Wednesday, March 02, 2011

In Perspective — My Apologies to Jimmy Buffett

I am a person who tries to live my life by never having to say I'm sorry. But
this week I owe somebody a huge apology.

A couple of years ago I wrote a column about Jimmy Buffett where I said I didn't understand his allure. It was shortly after one of his summer concerts in the Dallas area, where about 100,000 of Jimmy's closest friends — Parrot Heads — came out to watch. I could not understand why people would want to sweat in the hot sun and listen to a guy who — I said at the time — only had one good song in his bag of tricks.

I. Was. Wrong.

I was terribly wrong and I am deeply sorry, Jimmy. I know you are probably an avid reader of this column in spite of how I wronged you back then and I really hope you accept my apology.

For most of my life I truly believed that "Margaritaville" was the only Jimmy Buffett song that anybody cared about. And while that may be true about most of the world, I now know that is not true for true Parrot Heads who love the message behind all of Jimmy's music. 

Jimmy arrived in Nashville in the late 1960s hoping to make a name for himself with his brand of music. What he quickly found out was Nashville has a way of helping artists forget who they are.

After arriving, Jimmy signed a contract to record two album projects. The first one didn't do very well with fans and especially radio executives, who sometimes make or break artists. Because of his contract, he put together the second album, but the masters were "lost" and the record never was released. Well, it was released but only after the master tapes were miraculously found after Jimmy
finally made it big with "Margaritaville."

A discouraged Jimmy moved in for a little while with his friend Jerry Jeff Walker in Key West, Fla. It was in Key West where Jimmy "found" his voice again and started the ball rolling for him to become the messenger he is today.

After I wrote that column, somebody sent a letter to the editor taking me to task about Jimmy Buffett and told me I didn't understand the true pirate spirit and why people follow Jimmy Buffett all over the world to hear his message in song.

They were right. Maybe I owe them an apology as well. I have spent the last week or so in Key West and I understand the message in Jimmy's song now maybe more than ever.

Like Jimmy, I have always been a sort of rebel that didn't get along well with the establishment. "The Man" has always rubbed me the wrong way and I have been told on more than one occasion that I needed to change my ways, to become somebody else, somebody better.

For a while I tried to do that. I tried to fit the mold "The Man" wanted. But somehow in the trying, I lost myself.

A little soul searching helped me finally figure out that molds don't fit anybody really, especially me.

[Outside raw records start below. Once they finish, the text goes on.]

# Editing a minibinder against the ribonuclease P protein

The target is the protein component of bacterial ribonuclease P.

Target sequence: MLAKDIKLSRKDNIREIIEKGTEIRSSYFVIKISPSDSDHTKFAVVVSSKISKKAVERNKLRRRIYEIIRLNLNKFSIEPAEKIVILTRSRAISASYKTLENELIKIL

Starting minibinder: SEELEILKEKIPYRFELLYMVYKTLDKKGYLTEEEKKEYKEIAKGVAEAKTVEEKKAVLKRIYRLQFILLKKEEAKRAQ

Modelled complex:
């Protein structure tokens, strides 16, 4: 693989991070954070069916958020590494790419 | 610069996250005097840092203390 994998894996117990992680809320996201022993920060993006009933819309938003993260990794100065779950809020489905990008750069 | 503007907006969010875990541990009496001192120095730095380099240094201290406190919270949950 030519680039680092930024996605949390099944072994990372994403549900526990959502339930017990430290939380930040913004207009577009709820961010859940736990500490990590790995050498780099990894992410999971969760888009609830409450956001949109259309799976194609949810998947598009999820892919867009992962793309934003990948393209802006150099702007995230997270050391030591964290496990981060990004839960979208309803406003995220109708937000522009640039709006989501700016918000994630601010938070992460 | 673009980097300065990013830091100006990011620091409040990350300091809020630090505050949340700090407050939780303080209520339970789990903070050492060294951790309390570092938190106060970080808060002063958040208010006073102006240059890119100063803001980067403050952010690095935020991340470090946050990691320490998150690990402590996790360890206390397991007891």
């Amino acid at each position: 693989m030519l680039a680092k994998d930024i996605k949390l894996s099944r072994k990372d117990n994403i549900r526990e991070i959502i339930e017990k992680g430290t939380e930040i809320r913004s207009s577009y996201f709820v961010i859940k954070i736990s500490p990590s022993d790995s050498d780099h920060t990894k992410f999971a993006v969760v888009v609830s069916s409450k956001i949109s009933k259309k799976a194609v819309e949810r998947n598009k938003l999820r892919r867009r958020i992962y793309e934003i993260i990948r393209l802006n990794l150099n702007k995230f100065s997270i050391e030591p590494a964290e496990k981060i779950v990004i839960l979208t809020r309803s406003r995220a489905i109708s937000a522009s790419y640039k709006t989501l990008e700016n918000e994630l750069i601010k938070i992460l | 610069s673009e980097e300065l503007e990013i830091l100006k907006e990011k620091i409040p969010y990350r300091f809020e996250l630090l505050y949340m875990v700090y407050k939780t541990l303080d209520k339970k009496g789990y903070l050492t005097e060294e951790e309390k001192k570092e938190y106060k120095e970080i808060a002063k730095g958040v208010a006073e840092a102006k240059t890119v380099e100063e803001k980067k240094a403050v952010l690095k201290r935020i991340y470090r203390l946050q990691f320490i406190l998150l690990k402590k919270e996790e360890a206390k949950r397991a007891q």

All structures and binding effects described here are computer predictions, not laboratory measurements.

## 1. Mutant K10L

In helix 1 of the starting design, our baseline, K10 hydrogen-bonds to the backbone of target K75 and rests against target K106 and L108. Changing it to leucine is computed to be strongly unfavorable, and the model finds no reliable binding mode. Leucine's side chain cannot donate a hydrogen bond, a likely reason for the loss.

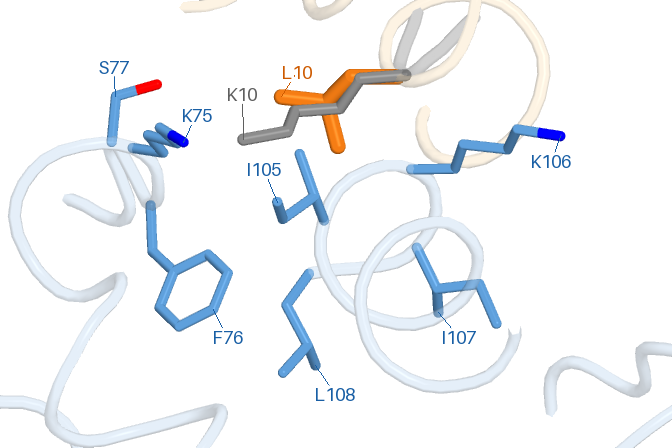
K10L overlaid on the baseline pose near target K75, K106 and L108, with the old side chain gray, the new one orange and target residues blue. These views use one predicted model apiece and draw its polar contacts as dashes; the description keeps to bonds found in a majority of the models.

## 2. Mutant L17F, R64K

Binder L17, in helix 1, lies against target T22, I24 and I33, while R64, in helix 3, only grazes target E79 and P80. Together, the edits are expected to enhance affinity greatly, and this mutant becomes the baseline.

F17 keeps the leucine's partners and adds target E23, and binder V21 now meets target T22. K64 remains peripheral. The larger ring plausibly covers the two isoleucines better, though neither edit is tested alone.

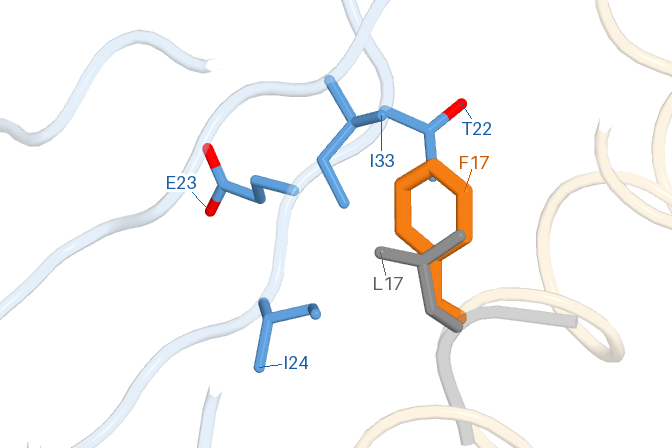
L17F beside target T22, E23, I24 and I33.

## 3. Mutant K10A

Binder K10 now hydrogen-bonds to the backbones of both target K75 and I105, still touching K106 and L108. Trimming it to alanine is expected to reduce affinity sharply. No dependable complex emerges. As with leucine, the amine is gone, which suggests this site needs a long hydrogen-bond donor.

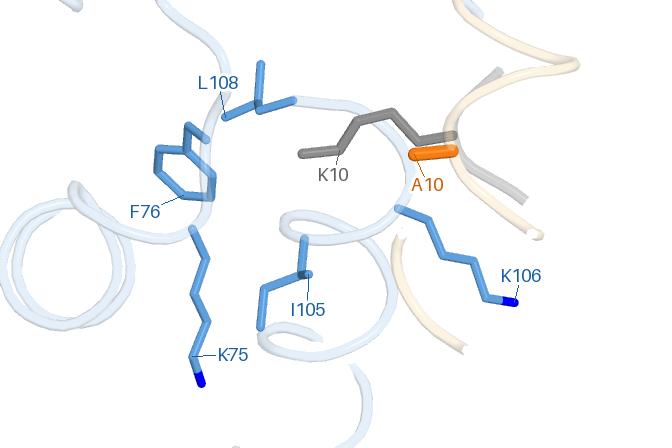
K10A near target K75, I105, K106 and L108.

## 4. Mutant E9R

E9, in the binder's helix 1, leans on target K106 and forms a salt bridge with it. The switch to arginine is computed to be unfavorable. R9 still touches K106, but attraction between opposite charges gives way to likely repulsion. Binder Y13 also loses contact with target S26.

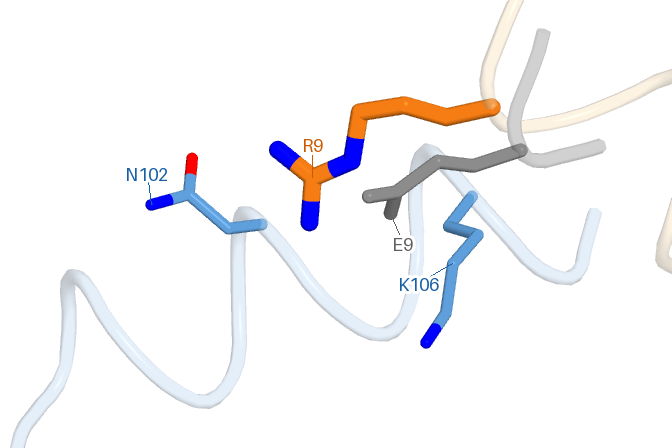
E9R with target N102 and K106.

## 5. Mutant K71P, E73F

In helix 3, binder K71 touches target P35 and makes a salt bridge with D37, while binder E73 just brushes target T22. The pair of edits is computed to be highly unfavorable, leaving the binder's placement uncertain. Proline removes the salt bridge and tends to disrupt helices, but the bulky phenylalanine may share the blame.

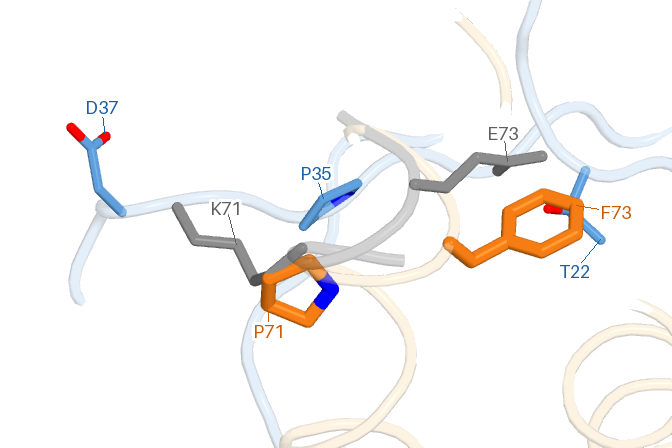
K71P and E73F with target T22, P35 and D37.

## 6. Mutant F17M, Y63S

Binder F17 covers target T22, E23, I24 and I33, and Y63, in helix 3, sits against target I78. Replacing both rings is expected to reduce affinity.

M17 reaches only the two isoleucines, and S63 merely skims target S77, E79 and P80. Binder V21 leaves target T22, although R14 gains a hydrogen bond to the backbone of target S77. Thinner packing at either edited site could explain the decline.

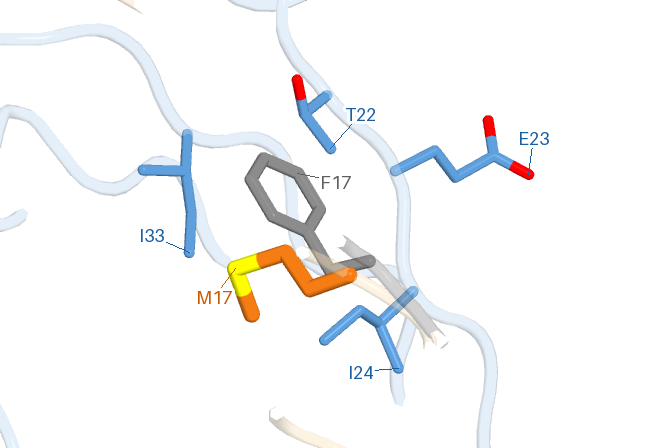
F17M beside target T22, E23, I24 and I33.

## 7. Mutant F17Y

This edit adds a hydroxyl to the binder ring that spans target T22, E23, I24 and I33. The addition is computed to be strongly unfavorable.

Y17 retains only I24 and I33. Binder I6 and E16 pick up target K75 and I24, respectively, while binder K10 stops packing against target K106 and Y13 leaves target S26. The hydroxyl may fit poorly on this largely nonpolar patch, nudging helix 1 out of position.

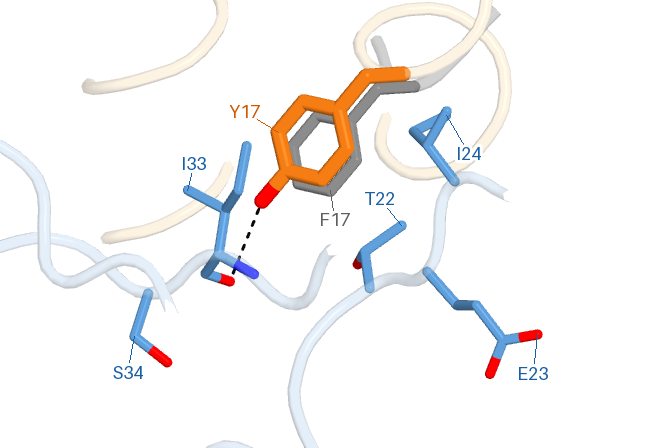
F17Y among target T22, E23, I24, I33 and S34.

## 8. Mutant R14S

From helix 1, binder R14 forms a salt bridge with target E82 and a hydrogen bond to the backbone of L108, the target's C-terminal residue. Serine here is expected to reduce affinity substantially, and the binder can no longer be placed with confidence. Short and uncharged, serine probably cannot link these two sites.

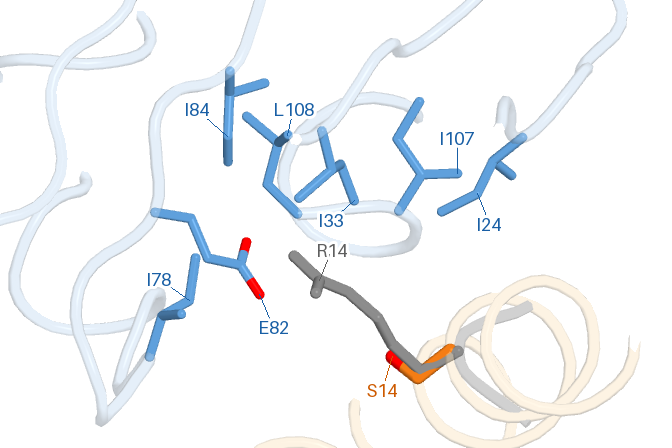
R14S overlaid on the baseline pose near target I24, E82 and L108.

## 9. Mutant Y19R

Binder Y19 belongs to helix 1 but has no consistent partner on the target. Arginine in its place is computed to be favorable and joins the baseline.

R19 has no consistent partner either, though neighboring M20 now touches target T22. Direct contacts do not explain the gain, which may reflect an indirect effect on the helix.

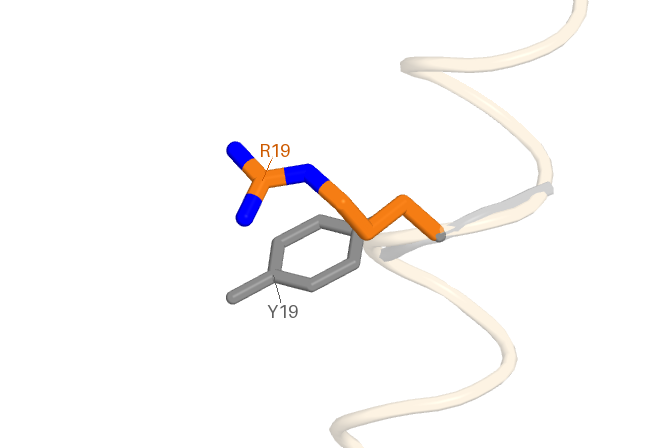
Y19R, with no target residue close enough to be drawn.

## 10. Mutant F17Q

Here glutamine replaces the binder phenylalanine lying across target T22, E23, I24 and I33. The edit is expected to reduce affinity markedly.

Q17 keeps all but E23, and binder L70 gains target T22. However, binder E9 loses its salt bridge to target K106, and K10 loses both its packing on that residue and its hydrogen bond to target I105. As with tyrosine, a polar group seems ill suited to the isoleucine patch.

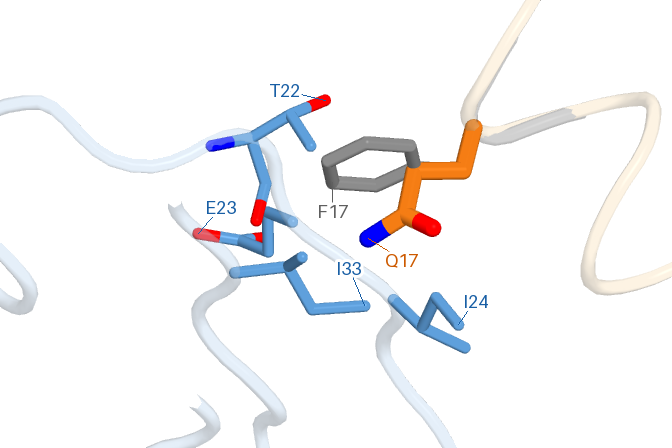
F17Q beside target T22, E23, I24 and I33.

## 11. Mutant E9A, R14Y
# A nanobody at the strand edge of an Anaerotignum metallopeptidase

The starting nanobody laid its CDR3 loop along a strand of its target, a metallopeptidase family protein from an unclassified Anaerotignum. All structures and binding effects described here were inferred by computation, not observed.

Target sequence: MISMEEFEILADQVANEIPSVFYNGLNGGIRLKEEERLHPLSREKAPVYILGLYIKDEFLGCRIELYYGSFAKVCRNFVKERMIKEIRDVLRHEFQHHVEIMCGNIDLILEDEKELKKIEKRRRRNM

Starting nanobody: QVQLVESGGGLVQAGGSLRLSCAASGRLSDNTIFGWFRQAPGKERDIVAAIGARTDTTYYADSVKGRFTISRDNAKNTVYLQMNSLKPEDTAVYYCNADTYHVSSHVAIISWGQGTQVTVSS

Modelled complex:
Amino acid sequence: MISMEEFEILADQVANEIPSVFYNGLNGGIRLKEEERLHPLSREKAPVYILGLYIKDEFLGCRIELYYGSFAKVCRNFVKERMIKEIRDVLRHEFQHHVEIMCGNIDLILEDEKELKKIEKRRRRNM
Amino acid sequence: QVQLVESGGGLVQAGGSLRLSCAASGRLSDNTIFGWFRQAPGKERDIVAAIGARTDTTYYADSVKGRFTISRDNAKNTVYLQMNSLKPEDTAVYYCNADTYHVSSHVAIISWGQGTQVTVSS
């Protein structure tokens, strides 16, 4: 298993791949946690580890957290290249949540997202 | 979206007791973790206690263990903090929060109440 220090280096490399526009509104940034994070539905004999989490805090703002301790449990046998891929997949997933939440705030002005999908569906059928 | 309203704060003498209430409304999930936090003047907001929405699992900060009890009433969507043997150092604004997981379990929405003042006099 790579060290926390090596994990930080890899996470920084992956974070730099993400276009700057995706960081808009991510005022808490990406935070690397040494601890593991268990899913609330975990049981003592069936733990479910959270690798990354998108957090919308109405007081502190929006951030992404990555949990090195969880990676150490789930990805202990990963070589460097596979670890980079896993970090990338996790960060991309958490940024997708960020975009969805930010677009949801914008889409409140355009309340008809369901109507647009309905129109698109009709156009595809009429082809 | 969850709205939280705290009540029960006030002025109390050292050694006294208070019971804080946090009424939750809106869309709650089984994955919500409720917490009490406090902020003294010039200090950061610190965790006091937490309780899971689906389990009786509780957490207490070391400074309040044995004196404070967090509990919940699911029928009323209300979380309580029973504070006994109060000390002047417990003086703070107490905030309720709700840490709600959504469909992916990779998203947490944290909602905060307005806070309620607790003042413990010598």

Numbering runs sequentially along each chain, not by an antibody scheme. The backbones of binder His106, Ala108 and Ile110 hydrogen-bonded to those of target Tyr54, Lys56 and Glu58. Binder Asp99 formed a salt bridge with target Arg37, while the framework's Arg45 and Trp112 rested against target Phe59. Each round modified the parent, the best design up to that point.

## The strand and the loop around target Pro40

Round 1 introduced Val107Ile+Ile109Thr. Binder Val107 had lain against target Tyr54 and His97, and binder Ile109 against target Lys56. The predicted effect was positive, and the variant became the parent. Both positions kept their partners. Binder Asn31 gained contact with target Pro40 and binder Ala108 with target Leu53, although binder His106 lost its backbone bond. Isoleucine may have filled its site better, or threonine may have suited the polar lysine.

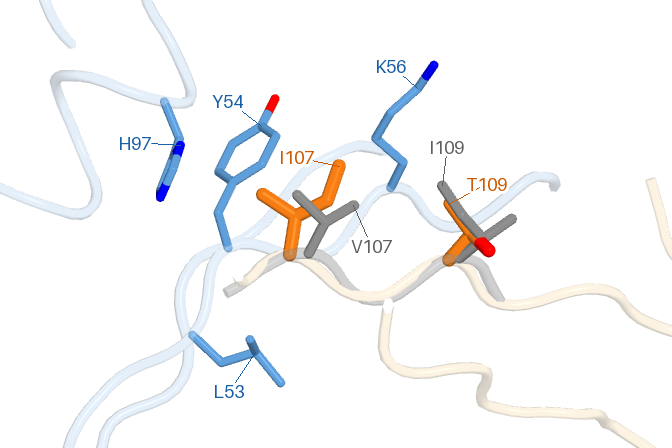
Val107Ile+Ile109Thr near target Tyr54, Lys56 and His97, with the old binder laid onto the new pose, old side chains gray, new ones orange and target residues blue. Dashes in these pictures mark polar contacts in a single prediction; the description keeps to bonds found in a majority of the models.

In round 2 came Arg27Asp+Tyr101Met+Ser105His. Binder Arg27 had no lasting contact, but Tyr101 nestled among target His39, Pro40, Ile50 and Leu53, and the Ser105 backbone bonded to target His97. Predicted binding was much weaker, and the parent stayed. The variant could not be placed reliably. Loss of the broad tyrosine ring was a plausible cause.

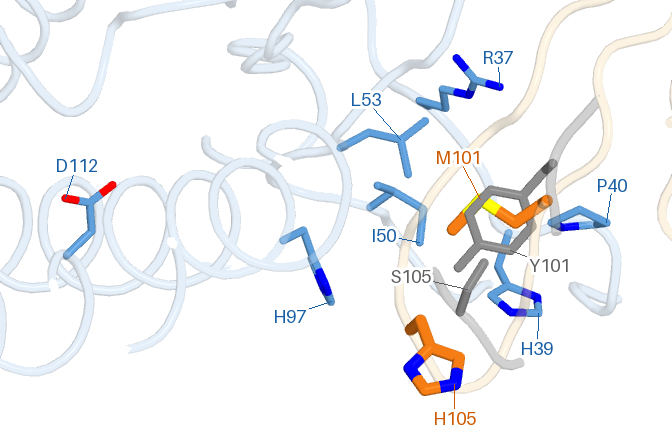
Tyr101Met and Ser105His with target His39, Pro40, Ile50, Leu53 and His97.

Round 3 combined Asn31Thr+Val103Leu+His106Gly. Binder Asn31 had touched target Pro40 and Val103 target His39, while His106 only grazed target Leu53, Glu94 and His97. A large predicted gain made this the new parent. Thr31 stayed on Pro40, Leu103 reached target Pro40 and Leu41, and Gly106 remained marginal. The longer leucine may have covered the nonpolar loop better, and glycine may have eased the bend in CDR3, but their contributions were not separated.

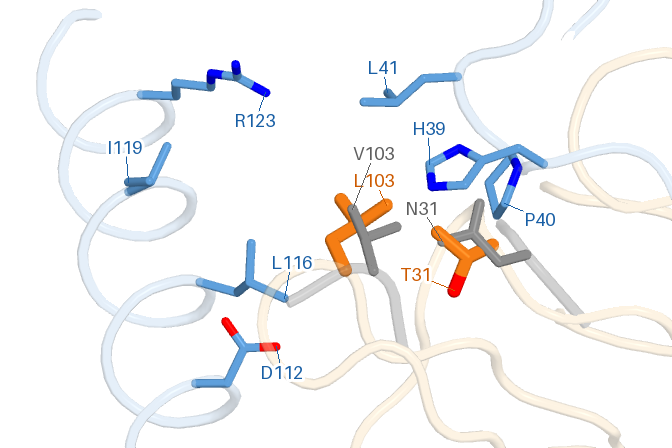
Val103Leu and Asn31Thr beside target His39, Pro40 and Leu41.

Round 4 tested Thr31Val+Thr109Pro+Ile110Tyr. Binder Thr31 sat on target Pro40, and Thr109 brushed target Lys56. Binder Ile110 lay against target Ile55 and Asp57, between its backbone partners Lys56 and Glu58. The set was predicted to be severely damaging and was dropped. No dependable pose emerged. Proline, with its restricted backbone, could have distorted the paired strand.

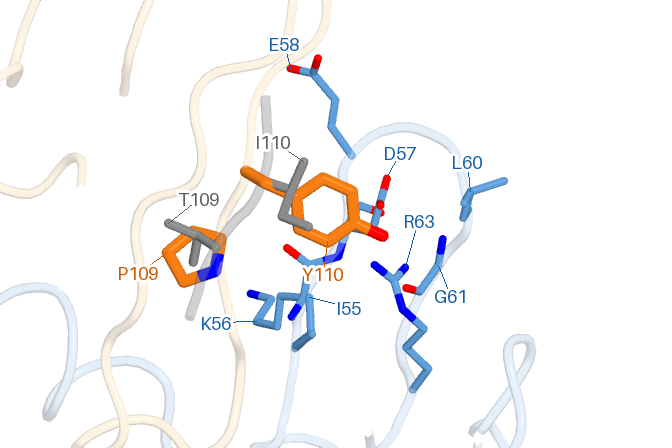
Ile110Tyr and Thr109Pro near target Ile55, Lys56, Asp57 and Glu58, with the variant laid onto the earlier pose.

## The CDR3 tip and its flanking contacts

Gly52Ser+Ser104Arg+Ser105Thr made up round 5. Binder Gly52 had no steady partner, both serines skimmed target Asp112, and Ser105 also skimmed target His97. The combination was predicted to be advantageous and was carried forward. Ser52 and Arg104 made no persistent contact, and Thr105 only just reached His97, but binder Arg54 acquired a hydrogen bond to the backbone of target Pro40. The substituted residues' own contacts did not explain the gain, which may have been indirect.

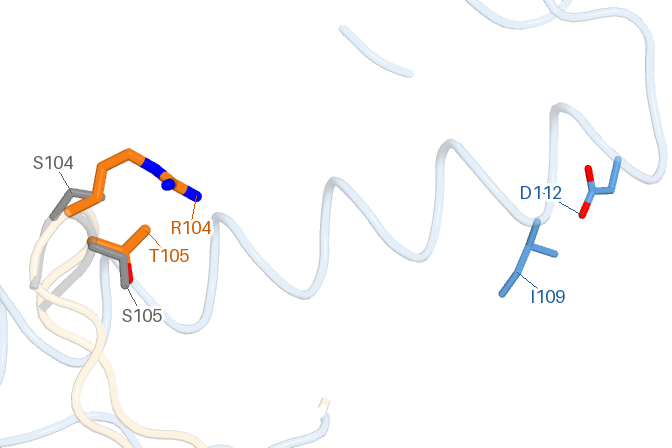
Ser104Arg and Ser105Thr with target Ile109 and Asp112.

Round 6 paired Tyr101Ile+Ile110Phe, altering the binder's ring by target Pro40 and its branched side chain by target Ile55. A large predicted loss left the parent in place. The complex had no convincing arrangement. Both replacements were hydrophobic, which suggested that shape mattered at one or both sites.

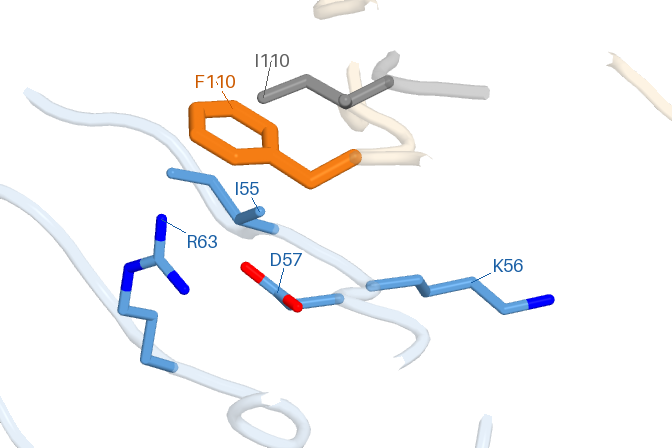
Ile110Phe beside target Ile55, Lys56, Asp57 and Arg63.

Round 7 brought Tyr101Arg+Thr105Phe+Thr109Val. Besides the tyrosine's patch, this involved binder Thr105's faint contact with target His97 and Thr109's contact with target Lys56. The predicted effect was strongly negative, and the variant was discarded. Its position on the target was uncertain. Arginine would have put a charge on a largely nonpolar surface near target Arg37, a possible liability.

The message started to sink in a couple of years ago when I discovered the some new friends and the lake life. The lake life is about anti-establishment for the most part. The Man doesn't exist at the lake.

And The Man doesn't exist in Jimmy Buffett songs. His message is completely void of any molds. Jimmy's songs talks about freedom to live life to the fullest.

On my journey to rediscovery I have found some secrets to living life to the fullest. I know these secrets may only apply to me, but they do work for me.

Some of those secrets have been discovered recently in Jimmy's music. I discovered that we sometimes have to search for our "lost shakers of salt." I found out that when it's cold, a lot of people start dreaming of "boat drinks." Jimmy taught me that cheeseburgers are better in paradise. And I learned that maybe I too am the son of a son of a sailor.

You might recognize this message from Jimmy: "Where it all ends I can't fathom my friends. If I knew I might toss out my anchor. So I cruise along always searchin' for songs. Not a lawyer, a thief or a banker."